What needs to be done: Using the listing below, give again exactly the lines from the line with "The score is" to the line with "R33K keeps the", inclusive, without the pictures.

——————————

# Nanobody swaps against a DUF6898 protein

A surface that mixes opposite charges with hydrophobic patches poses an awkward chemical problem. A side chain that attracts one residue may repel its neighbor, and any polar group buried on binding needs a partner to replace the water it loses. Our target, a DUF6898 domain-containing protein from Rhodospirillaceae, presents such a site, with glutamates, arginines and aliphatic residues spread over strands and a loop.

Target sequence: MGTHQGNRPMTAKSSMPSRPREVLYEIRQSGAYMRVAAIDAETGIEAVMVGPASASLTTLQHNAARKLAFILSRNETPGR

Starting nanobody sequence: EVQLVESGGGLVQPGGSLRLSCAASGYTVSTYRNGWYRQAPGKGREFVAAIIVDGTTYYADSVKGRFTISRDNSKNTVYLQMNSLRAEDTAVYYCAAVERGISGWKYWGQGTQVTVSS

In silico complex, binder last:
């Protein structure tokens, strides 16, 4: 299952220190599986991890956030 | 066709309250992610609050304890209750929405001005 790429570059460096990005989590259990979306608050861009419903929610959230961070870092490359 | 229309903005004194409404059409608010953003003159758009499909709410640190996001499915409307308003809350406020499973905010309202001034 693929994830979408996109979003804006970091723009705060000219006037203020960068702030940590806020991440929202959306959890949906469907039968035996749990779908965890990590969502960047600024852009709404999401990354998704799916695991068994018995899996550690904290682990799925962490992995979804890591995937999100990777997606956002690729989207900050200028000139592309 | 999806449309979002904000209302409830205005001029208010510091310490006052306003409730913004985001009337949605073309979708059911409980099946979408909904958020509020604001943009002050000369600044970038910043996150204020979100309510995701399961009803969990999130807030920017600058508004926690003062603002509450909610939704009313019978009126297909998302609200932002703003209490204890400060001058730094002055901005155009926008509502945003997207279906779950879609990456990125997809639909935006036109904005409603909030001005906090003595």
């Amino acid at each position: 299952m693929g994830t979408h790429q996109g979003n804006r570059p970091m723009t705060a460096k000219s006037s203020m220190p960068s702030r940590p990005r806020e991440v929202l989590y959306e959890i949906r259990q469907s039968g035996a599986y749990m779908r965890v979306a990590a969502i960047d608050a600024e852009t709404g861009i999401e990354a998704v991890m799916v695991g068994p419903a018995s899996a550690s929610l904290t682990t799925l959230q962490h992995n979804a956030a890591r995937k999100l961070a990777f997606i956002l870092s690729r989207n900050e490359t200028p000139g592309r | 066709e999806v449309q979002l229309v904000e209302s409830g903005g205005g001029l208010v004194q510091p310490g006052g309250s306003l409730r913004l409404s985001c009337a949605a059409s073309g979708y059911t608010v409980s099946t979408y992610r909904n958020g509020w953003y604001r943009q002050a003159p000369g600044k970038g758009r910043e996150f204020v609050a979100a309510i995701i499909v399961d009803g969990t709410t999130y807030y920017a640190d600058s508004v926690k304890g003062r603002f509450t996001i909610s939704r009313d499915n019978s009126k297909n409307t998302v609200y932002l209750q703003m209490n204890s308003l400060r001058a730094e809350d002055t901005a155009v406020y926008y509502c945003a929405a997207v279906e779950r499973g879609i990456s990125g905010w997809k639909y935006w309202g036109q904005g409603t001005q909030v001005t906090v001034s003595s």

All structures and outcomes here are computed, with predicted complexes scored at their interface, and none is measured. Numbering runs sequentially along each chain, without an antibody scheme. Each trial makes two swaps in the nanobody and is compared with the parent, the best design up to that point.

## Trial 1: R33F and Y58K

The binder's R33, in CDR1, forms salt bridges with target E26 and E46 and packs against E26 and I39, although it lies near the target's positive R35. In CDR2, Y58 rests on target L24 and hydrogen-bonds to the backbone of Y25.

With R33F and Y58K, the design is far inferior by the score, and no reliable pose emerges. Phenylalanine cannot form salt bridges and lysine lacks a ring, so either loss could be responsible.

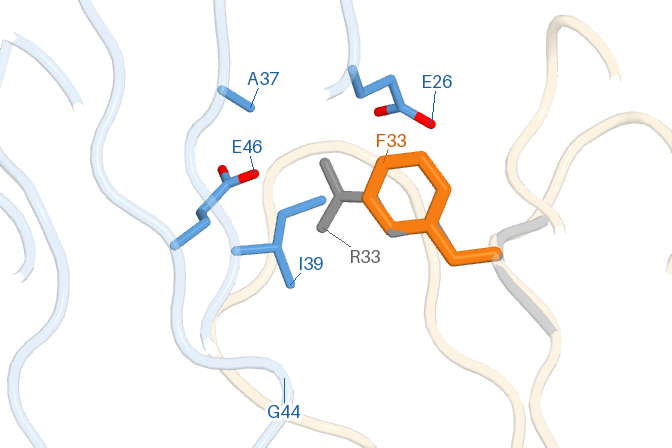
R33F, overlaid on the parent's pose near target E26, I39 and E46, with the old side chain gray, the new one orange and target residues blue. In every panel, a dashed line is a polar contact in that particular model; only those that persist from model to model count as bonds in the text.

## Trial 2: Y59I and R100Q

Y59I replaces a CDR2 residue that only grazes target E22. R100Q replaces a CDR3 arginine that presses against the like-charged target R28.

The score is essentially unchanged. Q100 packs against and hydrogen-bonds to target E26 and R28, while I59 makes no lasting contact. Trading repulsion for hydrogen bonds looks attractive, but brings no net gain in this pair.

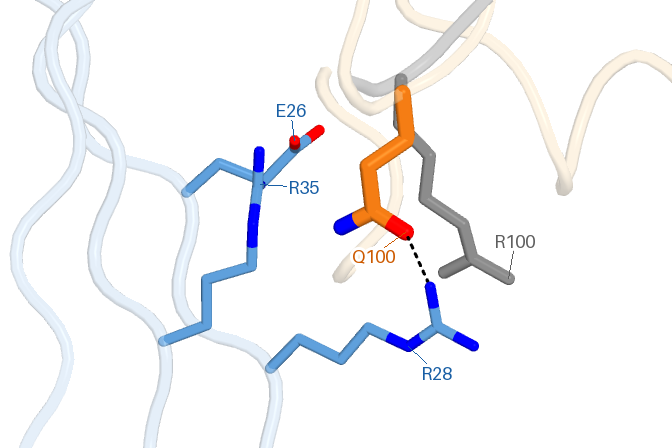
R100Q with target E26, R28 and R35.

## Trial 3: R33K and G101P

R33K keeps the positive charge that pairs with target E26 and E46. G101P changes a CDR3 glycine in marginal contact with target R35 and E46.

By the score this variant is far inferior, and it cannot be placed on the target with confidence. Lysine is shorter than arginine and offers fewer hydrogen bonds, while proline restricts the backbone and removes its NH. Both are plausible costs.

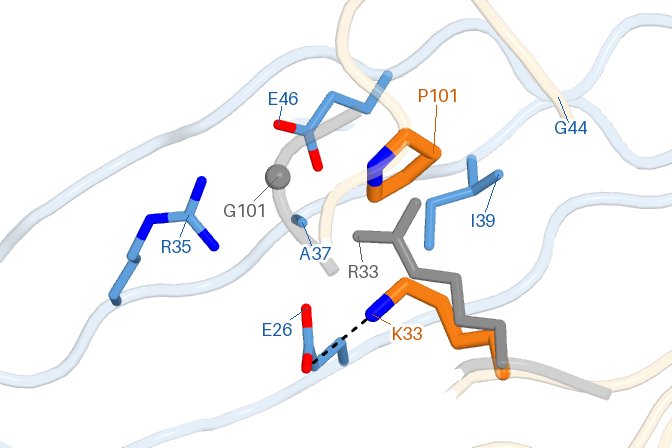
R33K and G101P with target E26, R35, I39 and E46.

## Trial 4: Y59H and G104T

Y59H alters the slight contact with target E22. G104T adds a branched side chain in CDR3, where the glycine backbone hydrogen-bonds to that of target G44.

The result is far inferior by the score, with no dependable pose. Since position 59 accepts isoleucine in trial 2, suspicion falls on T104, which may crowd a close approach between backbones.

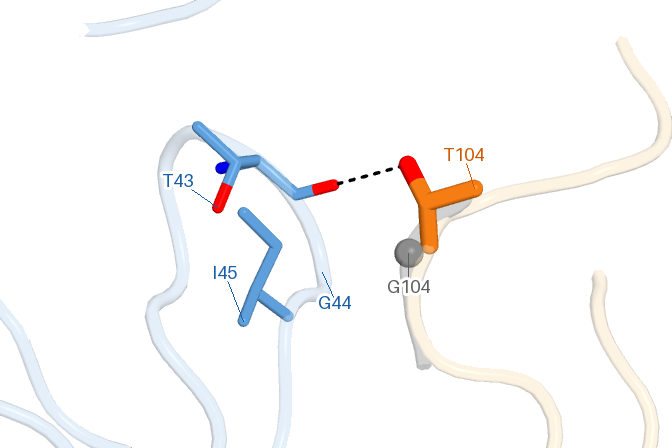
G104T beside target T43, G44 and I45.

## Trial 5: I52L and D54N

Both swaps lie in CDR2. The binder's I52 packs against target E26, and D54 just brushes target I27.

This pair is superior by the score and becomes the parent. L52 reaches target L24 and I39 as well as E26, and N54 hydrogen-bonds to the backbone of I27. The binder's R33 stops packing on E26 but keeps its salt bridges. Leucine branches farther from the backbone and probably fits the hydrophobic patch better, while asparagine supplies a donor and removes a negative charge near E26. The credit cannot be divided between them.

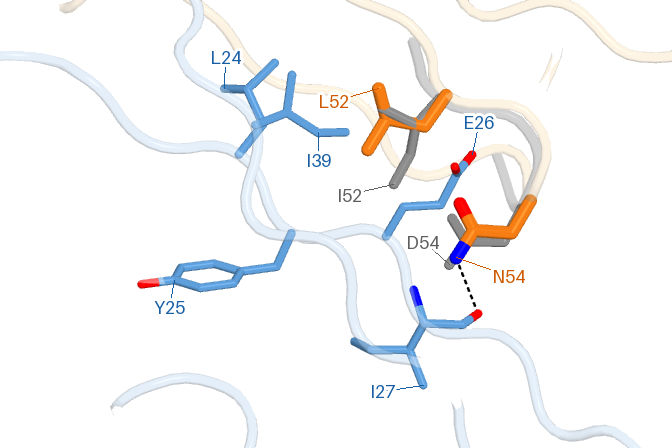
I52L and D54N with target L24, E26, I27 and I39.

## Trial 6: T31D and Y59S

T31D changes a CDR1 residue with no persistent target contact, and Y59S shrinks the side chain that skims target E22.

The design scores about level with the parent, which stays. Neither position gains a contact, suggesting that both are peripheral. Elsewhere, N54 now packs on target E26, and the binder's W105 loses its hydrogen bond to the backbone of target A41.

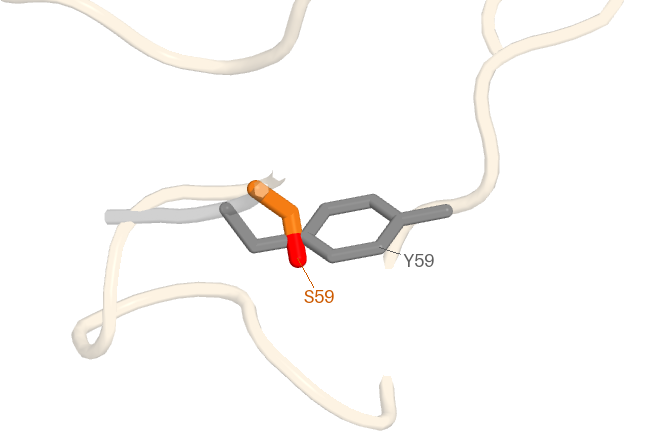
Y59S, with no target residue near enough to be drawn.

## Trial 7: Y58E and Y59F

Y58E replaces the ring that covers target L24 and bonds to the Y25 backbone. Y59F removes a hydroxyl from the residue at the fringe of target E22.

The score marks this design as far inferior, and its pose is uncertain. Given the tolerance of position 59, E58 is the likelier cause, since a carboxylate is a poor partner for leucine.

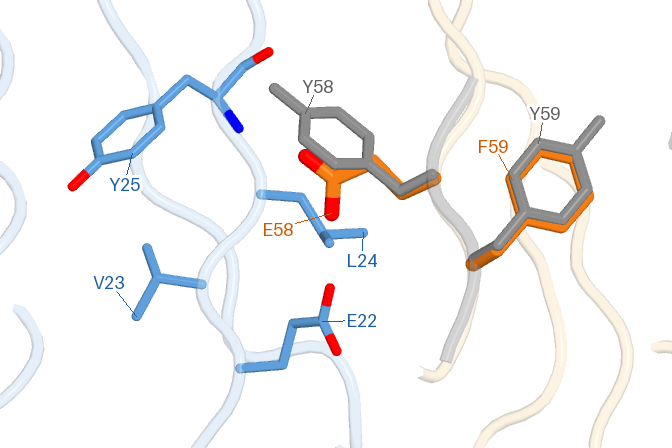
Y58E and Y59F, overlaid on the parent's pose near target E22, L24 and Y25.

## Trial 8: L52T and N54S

——————————

Finished exercise:
The score is essentially unchanged. Q100 packs against and hydrogen-bonds to target E26 and R28, while I59 makes no lasting contact. Trading repulsion for hydrogen bonds looks attractive, but brings no net gain in this pair.

R100Q with target E26, R28 and R35.

## Trial 3: R33K and G101P

R33K keeps the positive charge that pairs with target E26 and E46. G101P changes a CDR3 glycine in marginal contact with target R35 and E46.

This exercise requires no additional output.